Food Waste ist kein Nachhaltigkeits-, sondern ein Margen-Thema#
Food Waste wird in der öffentlichen Debatte meistens als Umwelt-Thema verhandelt. In der Gastronomie ist es zuerst ein Kosten-Thema: Was im Müll landet, hat ein Vielfaches an Einkaufs-, Vorbereitungs-, Lager- und Entsorgungskosten verursacht. Wer Food Waste reduziert, senkt direkt seine Wareneinsatzquote — und tut nebenbei etwas Sinnvolles für die CO₂-Bilanz.
In diesem Artikel zeige ich dir, wie Lean Food Waste systematisch beseitigt — und welche drei Hebel die größte Wirkung haben.
Wo Food Waste in der Gastronomie entsteht#
| Quelle | Anteil am Gesamt-Waste | Ursache |
|---|---|---|
| Überproduktion (Mise en Place) | ca. 40 % | „Sicher ist sicher"-Vorbereitung |
| Lager-Verderb (FIFO-Fehler) | ca. 25 % | unstrukturierte Lagerhaltung |
| Teller-Reste | ca. 20 % | Portionsgrößen, falsche Speisen-Empfehlung |
| Vorbereitungsabfall | ca. 10 % | Zuschnitt-Standards fehlen |
| Reklamationen + Fehler | ca. 5 % | Prozess-Probleme |
(Schätzwerte aus deutschen Gastro-Studien)
Die drei größten Hebel#
Hebel 1 — Mise-en-Place-Mengen-Disziplin. Mise en Place ist die größte unsichtbare Food-Waste-Quelle. Köche bereiten lieber zu viel vor — aus Angst, dass es nicht reicht. Die Lösung ist nicht „weniger vorbereiten", sondern Bedarfsprognose. Konkret: pro Speise eine erwartete Tagesmenge dokumentieren, abends Soll vs. Ist erfassen, nach 4 Wochen die Mengen anpassen.

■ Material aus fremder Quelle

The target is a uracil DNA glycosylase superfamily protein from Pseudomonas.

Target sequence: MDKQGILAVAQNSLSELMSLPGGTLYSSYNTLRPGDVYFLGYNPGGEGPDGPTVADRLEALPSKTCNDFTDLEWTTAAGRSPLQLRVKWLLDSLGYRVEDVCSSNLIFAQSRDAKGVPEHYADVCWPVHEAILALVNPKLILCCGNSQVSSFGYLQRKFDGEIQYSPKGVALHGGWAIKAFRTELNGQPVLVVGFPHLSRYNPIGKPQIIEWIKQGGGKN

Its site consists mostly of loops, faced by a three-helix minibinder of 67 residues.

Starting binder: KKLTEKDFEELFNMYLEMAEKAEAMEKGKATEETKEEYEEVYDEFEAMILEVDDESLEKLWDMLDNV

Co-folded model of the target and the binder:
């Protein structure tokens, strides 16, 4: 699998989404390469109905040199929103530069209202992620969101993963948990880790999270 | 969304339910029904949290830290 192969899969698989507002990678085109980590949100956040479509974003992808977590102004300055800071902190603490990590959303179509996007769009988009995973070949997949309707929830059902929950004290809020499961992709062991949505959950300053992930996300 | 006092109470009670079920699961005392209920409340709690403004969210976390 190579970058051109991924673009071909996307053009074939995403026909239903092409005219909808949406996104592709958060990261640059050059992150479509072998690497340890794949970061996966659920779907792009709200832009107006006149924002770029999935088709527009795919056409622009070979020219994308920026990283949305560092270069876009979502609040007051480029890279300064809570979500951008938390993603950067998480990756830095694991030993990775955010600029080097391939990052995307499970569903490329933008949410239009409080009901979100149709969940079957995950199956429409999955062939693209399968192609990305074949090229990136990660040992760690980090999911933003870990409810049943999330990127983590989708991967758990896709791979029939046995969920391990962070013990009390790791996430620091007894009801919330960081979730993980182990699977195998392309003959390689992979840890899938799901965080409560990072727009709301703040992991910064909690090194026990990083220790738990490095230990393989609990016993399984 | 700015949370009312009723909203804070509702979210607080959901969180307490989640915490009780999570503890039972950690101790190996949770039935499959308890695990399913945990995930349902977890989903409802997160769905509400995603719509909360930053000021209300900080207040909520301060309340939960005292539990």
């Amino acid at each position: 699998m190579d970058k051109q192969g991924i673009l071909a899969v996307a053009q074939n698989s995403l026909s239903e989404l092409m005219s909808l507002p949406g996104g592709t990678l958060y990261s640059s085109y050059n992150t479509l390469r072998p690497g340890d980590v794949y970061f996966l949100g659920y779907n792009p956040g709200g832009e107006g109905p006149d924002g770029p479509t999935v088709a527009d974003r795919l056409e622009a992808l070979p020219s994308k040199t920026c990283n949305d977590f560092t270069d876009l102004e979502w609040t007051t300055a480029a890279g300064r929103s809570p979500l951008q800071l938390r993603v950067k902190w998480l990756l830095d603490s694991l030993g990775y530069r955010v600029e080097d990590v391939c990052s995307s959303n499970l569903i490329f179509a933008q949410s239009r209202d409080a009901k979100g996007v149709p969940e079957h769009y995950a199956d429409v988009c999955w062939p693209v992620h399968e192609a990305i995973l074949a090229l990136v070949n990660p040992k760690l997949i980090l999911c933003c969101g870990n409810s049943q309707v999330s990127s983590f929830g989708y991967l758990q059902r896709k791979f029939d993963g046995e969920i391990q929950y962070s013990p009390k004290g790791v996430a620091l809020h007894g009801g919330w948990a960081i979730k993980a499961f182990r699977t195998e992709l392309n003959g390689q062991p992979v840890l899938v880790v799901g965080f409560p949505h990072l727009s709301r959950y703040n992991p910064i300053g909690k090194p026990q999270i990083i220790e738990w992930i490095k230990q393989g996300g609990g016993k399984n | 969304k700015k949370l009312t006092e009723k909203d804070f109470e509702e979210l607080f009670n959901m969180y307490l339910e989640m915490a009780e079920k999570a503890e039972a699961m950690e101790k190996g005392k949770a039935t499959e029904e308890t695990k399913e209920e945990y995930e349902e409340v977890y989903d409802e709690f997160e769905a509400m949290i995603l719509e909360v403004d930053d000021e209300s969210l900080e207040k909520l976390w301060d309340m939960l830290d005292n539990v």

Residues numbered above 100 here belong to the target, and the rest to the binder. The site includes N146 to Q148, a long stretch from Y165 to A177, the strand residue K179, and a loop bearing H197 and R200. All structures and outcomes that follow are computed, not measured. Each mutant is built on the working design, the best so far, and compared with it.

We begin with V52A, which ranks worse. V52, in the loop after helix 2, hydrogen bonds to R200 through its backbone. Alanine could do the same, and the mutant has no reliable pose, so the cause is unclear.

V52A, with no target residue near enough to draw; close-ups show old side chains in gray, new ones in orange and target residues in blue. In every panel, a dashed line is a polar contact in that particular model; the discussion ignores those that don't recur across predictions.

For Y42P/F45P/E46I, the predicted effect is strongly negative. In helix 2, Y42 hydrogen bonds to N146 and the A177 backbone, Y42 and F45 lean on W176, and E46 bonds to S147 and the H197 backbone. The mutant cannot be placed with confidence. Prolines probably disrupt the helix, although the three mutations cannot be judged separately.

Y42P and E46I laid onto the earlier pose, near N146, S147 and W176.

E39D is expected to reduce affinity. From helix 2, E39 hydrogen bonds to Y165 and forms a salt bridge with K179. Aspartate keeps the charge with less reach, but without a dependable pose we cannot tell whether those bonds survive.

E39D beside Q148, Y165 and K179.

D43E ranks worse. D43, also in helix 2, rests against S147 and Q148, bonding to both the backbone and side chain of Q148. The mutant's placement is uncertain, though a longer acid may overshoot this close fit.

Hebel 2 — FIFO-Disziplin im Lager. Ein konsequentes FIFO-System reduziert Verderb-Verluste signifikant. Die Methode ist trivial: Einlagerung von hinten, Entnahme von vorne, klar markierte Bereiche. Die Disziplin ist das Schwere — daher: Markierungen, Audits, klare Verantwortlichkeit.

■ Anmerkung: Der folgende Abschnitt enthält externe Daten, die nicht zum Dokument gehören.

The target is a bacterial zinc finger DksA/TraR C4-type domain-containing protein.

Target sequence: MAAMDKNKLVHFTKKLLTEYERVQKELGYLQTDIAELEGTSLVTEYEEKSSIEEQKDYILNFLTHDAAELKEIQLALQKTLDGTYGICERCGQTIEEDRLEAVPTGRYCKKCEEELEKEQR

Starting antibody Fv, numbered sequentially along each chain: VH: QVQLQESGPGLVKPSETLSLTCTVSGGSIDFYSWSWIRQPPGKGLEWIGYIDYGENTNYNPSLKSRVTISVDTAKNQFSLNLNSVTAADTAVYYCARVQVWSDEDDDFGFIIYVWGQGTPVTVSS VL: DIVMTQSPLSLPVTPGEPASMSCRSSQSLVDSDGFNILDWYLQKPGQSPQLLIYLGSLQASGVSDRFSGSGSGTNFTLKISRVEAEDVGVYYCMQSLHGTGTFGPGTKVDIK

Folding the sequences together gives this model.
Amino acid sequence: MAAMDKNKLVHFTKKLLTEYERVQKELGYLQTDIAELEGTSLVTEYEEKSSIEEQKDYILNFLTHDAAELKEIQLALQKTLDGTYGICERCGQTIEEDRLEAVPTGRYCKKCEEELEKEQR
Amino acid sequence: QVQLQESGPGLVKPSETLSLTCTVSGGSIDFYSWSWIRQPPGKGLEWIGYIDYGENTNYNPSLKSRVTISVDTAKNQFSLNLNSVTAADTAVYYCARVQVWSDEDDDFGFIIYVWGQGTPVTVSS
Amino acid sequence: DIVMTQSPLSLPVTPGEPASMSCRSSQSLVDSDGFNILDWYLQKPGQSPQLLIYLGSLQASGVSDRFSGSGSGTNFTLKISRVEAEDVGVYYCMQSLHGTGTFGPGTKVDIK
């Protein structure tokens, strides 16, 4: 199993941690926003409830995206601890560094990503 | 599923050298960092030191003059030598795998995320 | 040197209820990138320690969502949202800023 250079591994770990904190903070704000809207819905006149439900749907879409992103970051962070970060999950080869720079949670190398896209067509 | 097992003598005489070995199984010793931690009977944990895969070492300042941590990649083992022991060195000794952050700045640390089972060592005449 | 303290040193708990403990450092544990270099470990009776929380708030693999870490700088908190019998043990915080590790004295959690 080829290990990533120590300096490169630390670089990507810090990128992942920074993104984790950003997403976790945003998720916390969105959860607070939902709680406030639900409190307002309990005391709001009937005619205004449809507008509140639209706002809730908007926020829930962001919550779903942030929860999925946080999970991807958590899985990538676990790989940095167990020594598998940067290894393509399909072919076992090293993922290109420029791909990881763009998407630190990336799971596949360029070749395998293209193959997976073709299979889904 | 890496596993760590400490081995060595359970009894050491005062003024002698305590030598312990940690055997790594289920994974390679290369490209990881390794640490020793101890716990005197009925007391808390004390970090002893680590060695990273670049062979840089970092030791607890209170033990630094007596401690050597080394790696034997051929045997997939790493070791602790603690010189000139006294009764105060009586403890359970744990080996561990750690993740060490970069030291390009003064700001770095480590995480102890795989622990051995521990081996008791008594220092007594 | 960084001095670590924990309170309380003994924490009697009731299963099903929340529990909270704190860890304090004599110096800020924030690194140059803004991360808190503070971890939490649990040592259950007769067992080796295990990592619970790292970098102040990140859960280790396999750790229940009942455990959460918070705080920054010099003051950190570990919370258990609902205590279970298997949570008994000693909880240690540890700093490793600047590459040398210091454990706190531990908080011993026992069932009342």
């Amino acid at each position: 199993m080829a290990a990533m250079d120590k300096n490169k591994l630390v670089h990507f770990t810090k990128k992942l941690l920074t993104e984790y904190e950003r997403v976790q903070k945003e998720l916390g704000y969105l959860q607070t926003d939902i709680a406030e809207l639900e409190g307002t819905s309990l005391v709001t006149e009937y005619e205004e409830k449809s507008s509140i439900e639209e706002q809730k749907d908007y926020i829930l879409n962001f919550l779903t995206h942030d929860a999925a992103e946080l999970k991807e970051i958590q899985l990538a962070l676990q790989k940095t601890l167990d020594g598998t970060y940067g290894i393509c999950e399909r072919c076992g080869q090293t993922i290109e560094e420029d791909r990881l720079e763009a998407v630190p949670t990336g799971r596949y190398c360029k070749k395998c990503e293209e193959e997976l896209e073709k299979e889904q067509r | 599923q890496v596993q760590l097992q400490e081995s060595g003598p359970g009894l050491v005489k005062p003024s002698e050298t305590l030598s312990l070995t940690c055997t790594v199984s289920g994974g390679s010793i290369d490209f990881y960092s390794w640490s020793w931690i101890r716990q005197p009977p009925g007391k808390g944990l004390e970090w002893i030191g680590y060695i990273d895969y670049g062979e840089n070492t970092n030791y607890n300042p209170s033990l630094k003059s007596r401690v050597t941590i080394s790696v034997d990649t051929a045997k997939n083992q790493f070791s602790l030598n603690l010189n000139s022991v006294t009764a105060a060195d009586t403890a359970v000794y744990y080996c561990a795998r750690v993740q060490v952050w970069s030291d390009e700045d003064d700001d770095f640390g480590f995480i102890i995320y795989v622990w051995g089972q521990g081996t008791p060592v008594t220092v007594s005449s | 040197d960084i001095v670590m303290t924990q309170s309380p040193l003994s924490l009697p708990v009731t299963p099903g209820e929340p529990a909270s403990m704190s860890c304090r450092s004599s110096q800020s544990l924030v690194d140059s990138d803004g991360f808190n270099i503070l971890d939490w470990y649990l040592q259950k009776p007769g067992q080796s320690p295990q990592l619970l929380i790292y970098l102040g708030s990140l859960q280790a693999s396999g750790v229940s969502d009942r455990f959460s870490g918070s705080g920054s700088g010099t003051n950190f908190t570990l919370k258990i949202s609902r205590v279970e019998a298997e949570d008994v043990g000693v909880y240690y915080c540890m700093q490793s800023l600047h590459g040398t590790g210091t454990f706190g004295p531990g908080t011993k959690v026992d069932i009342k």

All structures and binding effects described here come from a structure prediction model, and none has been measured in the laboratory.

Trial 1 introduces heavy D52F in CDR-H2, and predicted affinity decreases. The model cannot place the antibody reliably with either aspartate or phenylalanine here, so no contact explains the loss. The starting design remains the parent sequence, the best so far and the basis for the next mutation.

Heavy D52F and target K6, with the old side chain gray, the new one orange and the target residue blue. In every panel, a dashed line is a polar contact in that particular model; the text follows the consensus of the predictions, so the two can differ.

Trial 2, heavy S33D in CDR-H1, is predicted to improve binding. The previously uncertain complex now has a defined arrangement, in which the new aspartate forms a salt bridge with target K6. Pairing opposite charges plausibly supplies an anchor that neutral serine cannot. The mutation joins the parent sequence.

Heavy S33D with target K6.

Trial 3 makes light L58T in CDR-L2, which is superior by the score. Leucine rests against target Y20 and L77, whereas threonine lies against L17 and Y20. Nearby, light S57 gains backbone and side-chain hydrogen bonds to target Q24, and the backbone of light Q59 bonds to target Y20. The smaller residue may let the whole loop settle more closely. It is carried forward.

Hebel 3 — Menu-Engineering mit Portionsstandards. Wenn Teller-Reste hoch sind, sind oft die Portionen zu groß ODER die Speisen passen nicht zum Gast-Typ. Lean-Werkzeug: Portionsfotografie + Wäge-Standards + monatliches Menu-Engineering nach Marge UND Teller-Rest-Quote.
Praktisches Beispiel#
Restaurant Stuttgart-Süd, 50 Sitzplätze. Vorher: ~6 kg Food Waste/Tag, ~40 € geschätzte Tagesverluste. Nach 8 Wochen mit den drei Hebeln:
- Mise-en-Place-Disziplin → ~2 kg Reduktion
- FIFO-Marker + Audits → ~1 kg Reduktion (Lager-Verderb)
- Portionsstandard für 3 problematische Speisen → ~1 kg Reduktion (Teller-Reste)

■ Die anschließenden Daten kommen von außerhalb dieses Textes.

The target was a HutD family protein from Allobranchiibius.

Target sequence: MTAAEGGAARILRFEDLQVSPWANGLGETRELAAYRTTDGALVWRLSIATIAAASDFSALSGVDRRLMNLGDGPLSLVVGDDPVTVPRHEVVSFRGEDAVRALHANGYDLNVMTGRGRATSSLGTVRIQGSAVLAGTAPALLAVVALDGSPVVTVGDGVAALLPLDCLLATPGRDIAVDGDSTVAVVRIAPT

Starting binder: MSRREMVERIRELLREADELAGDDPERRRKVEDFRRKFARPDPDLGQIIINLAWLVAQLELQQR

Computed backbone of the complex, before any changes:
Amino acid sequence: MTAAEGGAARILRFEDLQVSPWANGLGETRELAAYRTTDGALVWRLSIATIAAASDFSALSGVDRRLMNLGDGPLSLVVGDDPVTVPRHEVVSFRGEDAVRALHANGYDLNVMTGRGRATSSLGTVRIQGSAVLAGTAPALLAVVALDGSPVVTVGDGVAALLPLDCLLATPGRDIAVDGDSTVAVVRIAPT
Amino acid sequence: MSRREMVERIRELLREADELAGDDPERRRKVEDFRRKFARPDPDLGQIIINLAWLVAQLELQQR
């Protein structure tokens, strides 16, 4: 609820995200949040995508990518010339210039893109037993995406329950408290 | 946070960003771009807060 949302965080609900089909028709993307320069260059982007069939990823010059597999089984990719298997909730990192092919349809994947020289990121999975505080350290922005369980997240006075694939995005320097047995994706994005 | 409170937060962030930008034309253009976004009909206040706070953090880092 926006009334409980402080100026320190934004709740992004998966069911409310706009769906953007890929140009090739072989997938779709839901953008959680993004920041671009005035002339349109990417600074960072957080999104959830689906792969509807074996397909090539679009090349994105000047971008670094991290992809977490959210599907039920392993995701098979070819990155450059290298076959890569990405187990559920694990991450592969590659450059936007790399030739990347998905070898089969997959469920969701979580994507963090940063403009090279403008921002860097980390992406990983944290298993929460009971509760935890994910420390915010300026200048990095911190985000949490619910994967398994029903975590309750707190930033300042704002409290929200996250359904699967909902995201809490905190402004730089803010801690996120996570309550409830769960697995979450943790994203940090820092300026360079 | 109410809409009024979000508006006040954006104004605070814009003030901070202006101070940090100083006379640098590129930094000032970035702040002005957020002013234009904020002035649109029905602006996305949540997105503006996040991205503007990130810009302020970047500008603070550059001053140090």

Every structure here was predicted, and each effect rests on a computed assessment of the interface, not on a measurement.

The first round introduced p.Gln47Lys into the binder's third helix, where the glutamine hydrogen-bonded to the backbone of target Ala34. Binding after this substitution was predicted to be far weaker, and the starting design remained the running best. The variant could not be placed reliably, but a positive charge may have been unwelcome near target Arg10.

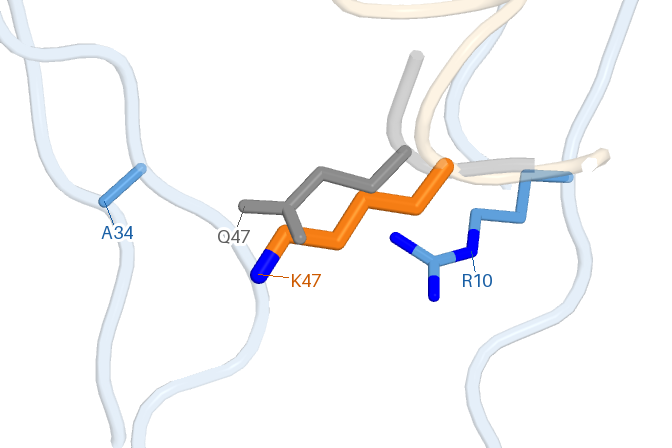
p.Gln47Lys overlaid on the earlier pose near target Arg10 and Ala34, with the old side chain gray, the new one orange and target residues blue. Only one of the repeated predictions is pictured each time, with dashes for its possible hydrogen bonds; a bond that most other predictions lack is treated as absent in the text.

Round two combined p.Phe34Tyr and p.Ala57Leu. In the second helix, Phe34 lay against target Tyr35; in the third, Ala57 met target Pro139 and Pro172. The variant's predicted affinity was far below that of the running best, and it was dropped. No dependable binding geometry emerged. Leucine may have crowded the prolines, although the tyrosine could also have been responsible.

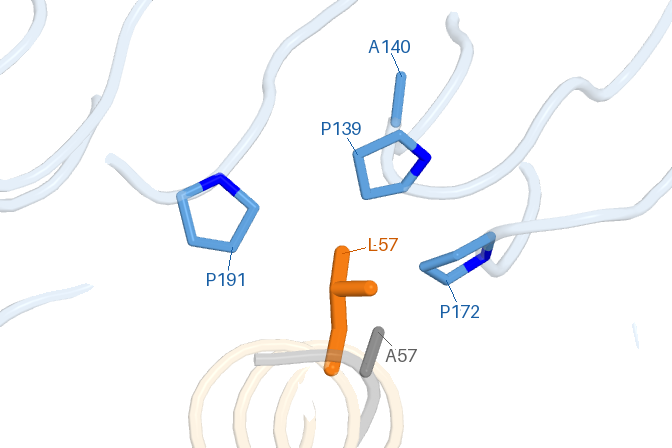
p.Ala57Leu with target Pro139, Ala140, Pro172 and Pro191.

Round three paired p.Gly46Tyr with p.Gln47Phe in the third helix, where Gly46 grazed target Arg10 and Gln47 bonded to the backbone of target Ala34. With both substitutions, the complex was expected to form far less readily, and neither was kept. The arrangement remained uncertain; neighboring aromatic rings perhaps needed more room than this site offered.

- Tagesverlust auf ~15 € reduziert
Hochgerechnet: ca. 7.500 € pro Jahr — bei minimalen Investitionskosten.
Typische Fehler bei Food-Waste-Reduktion#
- Komplette Mengen-Reduktion ohne Bedarfsprognose. Dann reicht es nicht für den Service.
- „Verwertung" als Ausrede. Übriggebliebenes Mise en Place wird selten als Nächstes-Tag-Speise verkauft — meist landet es trotzdem im Müll.
- Keine Erfassung. Ohne Wiege-Routine ist Food Waste unsichtbar.
- Personal nicht eingebunden. Köche, die das Problem sehen, finden meist die besten Lösungen.
Drei nächste Schritte
- Wäge eine Woche lang täglich deinen Food Waste. Trenne die Quellen (Mise en Place, Lager, Teller-Reste). Wenn du nicht weißt, wo du anfangen sollst, gibt dir die Lean-Potenzial-Analyse eine erste Standortbestimmung.
- Wähle den größten Hebel (meist Mise en Place) und führe Bedarfsprognose + Soll/Ist-Tracking ein.
- Mache nach 4 Wochen einen Soll/Ist-Vergleich und passe die Mengen an.